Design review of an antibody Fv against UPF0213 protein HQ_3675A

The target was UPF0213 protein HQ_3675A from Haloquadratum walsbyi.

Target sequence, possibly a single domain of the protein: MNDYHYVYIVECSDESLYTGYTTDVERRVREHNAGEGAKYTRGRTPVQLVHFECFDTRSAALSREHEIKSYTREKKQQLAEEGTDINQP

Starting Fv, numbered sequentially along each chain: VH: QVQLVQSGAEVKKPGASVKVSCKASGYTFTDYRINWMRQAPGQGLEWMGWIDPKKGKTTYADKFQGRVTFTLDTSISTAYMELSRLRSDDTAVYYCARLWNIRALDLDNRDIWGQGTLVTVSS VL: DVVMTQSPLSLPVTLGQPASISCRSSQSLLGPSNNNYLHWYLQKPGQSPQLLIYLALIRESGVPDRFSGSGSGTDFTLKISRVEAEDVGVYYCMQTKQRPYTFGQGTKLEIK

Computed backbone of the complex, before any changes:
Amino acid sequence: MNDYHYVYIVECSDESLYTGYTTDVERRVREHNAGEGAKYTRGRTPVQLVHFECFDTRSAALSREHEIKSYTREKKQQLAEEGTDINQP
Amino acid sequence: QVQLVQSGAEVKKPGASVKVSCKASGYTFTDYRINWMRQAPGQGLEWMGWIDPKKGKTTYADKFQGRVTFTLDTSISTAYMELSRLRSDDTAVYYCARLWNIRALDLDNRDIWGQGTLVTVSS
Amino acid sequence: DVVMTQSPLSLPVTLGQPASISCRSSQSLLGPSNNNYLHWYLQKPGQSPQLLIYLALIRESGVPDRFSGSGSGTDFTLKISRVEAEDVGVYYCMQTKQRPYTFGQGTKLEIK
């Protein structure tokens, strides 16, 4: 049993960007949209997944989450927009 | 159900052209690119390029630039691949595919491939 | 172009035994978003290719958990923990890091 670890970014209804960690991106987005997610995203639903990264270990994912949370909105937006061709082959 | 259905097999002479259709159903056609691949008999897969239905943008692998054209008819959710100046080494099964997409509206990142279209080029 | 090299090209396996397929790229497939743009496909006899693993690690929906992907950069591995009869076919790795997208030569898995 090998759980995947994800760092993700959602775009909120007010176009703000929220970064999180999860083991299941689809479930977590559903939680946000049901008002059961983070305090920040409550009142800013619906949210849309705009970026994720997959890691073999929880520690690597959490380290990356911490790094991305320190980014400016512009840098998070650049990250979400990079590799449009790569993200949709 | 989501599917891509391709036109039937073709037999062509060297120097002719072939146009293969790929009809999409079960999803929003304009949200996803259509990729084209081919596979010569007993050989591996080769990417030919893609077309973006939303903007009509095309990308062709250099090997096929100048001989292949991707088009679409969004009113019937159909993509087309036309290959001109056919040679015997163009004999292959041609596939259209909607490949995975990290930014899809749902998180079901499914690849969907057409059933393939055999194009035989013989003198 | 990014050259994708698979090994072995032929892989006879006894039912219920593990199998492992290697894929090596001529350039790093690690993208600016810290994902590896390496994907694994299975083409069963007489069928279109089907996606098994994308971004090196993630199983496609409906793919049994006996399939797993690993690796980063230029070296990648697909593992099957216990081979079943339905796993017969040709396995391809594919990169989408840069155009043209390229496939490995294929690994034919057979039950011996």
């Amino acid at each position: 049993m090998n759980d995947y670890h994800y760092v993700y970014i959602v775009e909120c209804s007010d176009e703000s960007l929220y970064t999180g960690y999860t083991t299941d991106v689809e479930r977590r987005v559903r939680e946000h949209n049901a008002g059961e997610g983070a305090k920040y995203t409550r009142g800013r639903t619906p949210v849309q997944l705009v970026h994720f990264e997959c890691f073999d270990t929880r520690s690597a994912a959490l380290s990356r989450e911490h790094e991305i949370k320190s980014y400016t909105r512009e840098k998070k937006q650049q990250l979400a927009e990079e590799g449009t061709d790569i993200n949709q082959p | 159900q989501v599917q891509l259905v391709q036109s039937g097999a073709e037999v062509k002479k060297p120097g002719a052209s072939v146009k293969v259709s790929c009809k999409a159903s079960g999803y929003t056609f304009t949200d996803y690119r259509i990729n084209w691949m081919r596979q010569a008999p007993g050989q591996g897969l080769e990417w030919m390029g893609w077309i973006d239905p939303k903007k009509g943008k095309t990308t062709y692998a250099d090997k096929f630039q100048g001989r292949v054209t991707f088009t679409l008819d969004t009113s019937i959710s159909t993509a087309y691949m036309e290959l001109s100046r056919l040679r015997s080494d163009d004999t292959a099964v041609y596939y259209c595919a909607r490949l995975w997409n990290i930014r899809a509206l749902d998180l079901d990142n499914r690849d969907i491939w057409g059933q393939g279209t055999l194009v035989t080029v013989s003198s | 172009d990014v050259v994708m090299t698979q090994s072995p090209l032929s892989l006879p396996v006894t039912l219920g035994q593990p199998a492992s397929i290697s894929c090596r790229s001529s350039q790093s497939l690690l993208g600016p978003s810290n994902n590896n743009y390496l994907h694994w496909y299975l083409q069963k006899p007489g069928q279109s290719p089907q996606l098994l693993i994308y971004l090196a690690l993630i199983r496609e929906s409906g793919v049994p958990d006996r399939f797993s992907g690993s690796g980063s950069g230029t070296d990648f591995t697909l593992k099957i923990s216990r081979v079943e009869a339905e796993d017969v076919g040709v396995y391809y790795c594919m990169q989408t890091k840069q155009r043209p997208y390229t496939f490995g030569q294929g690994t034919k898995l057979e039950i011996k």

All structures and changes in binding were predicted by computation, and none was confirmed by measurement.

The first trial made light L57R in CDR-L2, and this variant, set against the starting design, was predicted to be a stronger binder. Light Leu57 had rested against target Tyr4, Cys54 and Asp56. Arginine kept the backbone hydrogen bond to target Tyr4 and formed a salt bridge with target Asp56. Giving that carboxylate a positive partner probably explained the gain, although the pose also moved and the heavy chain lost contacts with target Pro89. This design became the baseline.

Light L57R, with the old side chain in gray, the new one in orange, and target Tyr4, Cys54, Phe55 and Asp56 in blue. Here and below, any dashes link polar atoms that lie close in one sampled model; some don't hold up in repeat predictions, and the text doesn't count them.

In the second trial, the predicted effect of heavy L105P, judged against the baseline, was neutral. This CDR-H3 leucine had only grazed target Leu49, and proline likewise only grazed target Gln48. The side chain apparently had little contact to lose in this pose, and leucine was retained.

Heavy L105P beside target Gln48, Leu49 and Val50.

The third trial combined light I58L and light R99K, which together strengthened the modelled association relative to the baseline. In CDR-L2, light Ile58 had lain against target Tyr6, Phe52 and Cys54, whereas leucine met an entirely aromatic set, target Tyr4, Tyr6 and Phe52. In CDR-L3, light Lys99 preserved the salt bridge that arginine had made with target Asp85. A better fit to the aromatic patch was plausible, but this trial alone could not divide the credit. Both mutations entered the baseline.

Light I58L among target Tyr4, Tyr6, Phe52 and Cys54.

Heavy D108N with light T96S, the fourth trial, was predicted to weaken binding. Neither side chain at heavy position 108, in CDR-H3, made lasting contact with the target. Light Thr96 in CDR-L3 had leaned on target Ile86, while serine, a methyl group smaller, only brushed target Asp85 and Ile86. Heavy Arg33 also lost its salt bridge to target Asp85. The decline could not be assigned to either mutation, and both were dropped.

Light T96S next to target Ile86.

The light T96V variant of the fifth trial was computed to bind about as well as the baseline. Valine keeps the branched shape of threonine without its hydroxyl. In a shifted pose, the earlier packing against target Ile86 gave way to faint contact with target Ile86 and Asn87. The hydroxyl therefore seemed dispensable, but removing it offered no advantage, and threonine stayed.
################
* PROBLEM REQUIREMENTS
Output all the lines above, matching them word for word.

* WRITTEN SOLUTION
Design review of an antibody Fv against UPF0213 protein HQ_3675A

The target was UPF0213 protein HQ_3675A from Haloquadratum walsbyi.

Target sequence, possibly a single domain of the protein: MNDYHYVYIVECSDESLYTGYTTDVERRVREHNAGEGAKYTRGRTPVQLVHFECFDTRSAALSREHEIKSYTREKKQQLAEEGTDINQP

Starting Fv, numbered sequentially along each chain: VH: QVQLVQSGAEVKKPGASVKVSCKASGYTFTDYRINWMRQAPGQGLEWMGWIDPKKGKTTYADKFQGRVTFTLDTSISTAYMELSRLRSDDTAVYYCARLWNIRALDLDNRDIWGQGTLVTVSS VL: DVVMTQSPLSLPVTLGQPASISCRSSQSLLGPSNNNYLHWYLQKPGQSPQLLIYLALIRESGVPDRFSGSGSGTDFTLKISRVEAEDVGVYYCMQTKQRPYTFGQGTKLEIK

Computed backbone of the complex, before any changes:
Amino acid sequence: MNDYHYVYIVECSDESLYTGYTTDVERRVREHNAGEGAKYTRGRTPVQLVHFECFDTRSAALSREHEIKSYTREKKQQLAEEGTDINQP
Amino acid sequence: QVQLVQSGAEVKKPGASVKVSCKASGYTFTDYRINWMRQAPGQGLEWMGWIDPKKGKTTYADKFQGRVTFTLDTSISTAYMELSRLRSDDTAVYYCARLWNIRALDLDNRDIWGQGTLVTVSS
Amino acid sequence: DVVMTQSPLSLPVTLGQPASISCRSSQSLLGPSNNNYLHWYLQKPGQSPQLLIYLALIRESGVPDRFSGSGSGTDFTLKISRVEAEDVGVYYCMQTKQRPYTFGQGTKLEIK
């Protein structure tokens, strides 16, 4: 049993960007949209997944989450927009 | 159900052209690119390029630039691949595919491939 | 172009035994978003290719958990923990890091 670890970014209804960690991106987005997610995203639903990264270990994912949370909105937006061709082959 | 259905097999002479259709159903056609691949008999897969239905943008692998054209008819959710100046080494099964997409509206990142279209080029 | 090299090209396996397929790229497939743009496909006899693993690690929906992907950069591995009869076919790795997208030569898995 090998759980995947994800760092993700959602775009909120007010176009703000929220970064999180999860083991299941689809479930977590559903939680946000049901008002059961983070305090920040409550009142800013619906949210849309705009970026994720997959890691073999929880520690690597959490380290990356911490790094991305320190980014400016512009840098998070650049990250979400990079590799449009790569993200949709 | 989501599917891509391709036109039937073709037999062509060297120097002719072939146009293969790929009809999409079960999803929003304009949200996803259509990729084209081919596979010569007993050989591996080769990417030919893609077309973006939303903007009509095309990308062709250099090997096929100048001989292949991707088009679409969004009113019937159909993509087309036309290959001109056919040679015997163009004999292959041609596939259209909607490949995975990290930014899809749902998180079901499914690849969907057409059933393939055999194009035989013989003198 | 990014050259994708698979090994072995032929892989006879006894039912219920593990199998492992290697894929090596001529350039790093690690993208600016810290994902590896390496994907694994299975083409069963007489069928279109089907996606098994994308971004090196993630199983496609409906793919049994006996399939797993690993690796980063230029070296990648697909593992099957216990081979079943339905796993017969040709396995391809594919990169989408840069155009043209390229496939490995294929690994034919057979039950011996």
């Amino acid at each position: 049993m090998n759980d995947y670890h994800y760092v993700y970014i959602v775009e909120c209804s007010d176009e703000s960007l929220y970064t999180g960690y999860t083991t299941d991106v689809e479930r977590r987005v559903r939680e946000h949209n049901a008002g059961e997610g983070a305090k920040y995203t409550r009142g800013r639903t619906p949210v849309q997944l705009v970026h994720f990264e997959c890691f073999d270990t929880r520690s690597a994912a959490l380290s990356r989450e911490h790094e991305i949370k320190s980014y400016t909105r512009e840098k998070k937006q650049q990250l979400a927009e990079e590799g449009t061709d790569i993200n949709q082959p | 159900q989501v599917q891509l259905v391709q036109s039937g097999a073709e037999v062509k002479k060297p120097g002719a052209s072939v146009k293969v259709s790929c009809k999409a159903s079960g999803y929003t056609f304009t949200d996803y690119r259509i990729n084209w691949m081919r596979q010569a008999p007993g050989q591996g897969l080769e990417w030919m390029g893609w077309i973006d239905p939303k903007k009509g943008k095309t990308t062709y692998a250099d090997k096929f630039q100048g001989r292949v054209t991707f088009t679409l008819d969004t009113s019937i959710s159909t993509a087309y691949m036309e290959l001109s100046r056919l040679r015997s080494d163009d004999t292959a099964v041609y596939y259209c595919a909607r490949l995975w997409n990290i930014r899809a509206l749902d998180l079901d990142n499914r690849d969907i491939w057409g059933q393939g279209t055999l194009v035989t080029v013989s003198s | 172009d990014v050259v994708m090299t698979q090994s072995p090209l032929s892989l006879p396996v006894t039912l219920g035994q593990p199998a492992s397929i290697s894929c090596r790229s001529s350039q790093s497939l690690l993208g600016p978003s810290n994902n590896n743009y390496l994907h694994w496909y299975l083409q069963k006899p007489g069928q279109s290719p089907q996606l098994l693993i994308y971004l090196a690690l993630i199983r496609e929906s409906g793919v049994p958990d006996r399939f797993s992907g690993s690796g980063s950069g230029t070296d990648f591995t697909l593992k099957i923990s216990r081979v079943e009869a339905e796993d017969v076919g040709v396995y391809y790795c594919m990169q989408t890091k840069q155009r043209p997208y390229t496939f490995g030569q294929g690994t034919k898995l057979e039950i011996k």

All structures and changes in binding were predicted by computation, and none was confirmed by measurement.

The first trial made light L57R in CDR-L2, and this variant, set against the starting design, was predicted to be a stronger binder. Light Leu57 had rested against target Tyr4, Cys54 and Asp56. Arginine kept the backbone hydrogen bond to target Tyr4 and formed a salt bridge with target Asp56. Giving that carboxylate a positive partner probably explained the gain, although the pose also moved and the heavy chain lost contacts with target Pro89. This design became the baseline.

Light L57R, with the old side chain in gray, the new one in orange, and target Tyr4, Cys54, Phe55 and Asp56 in blue. Here and below, any dashes link polar atoms that lie close in one sampled model; some don't hold up in repeat predictions, and the text doesn't count them.

In the second trial, the predicted effect of heavy L105P, judged against the baseline, was neutral. This CDR-H3 leucine had only grazed target Leu49, and proline likewise only grazed target Gln48. The side chain apparently had little contact to lose in this pose, and leucine was retained.

Heavy L105P beside target Gln48, Leu49 and Val50.

The third trial combined light I58L and light R99K, which together strengthened the modelled association relative to the baseline. In CDR-L2, light Ile58 had lain against target Tyr6, Phe52 and Cys54, whereas leucine met an entirely aromatic set, target Tyr4, Tyr6 and Phe52. In CDR-L3, light Lys99 preserved the salt bridge that arginine had made with target Asp85. A better fit to the aromatic patch was plausible, but this trial alone could not divide the credit. Both mutations entered the baseline.

Light I58L among target Tyr4, Tyr6, Phe52 and Cys54.

Heavy D108N with light T96S, the fourth trial, was predicted to weaken binding. Neither side chain at heavy position 108, in CDR-H3, made lasting contact with the target. Light Thr96 in CDR-L3 had leaned on target Ile86, while serine, a methyl group smaller, only brushed target Asp85 and Ile86. Heavy Arg33 also lost its salt bridge to target Asp85. The decline could not be assigned to either mutation, and both were dropped.

Light T96S next to target Ile86.

The light T96V variant of the fifth trial was computed to bind about as well as the baseline. Valine keeps the branched shape of threonine without its hydroxyl. In a shifted pose, the earlier packing against target Ile86 gave way to faint contact with target Ile86 and Asn87. The hydroxyl therefore seemed dispensable, but removing it offered no advantage, and threonine stayed.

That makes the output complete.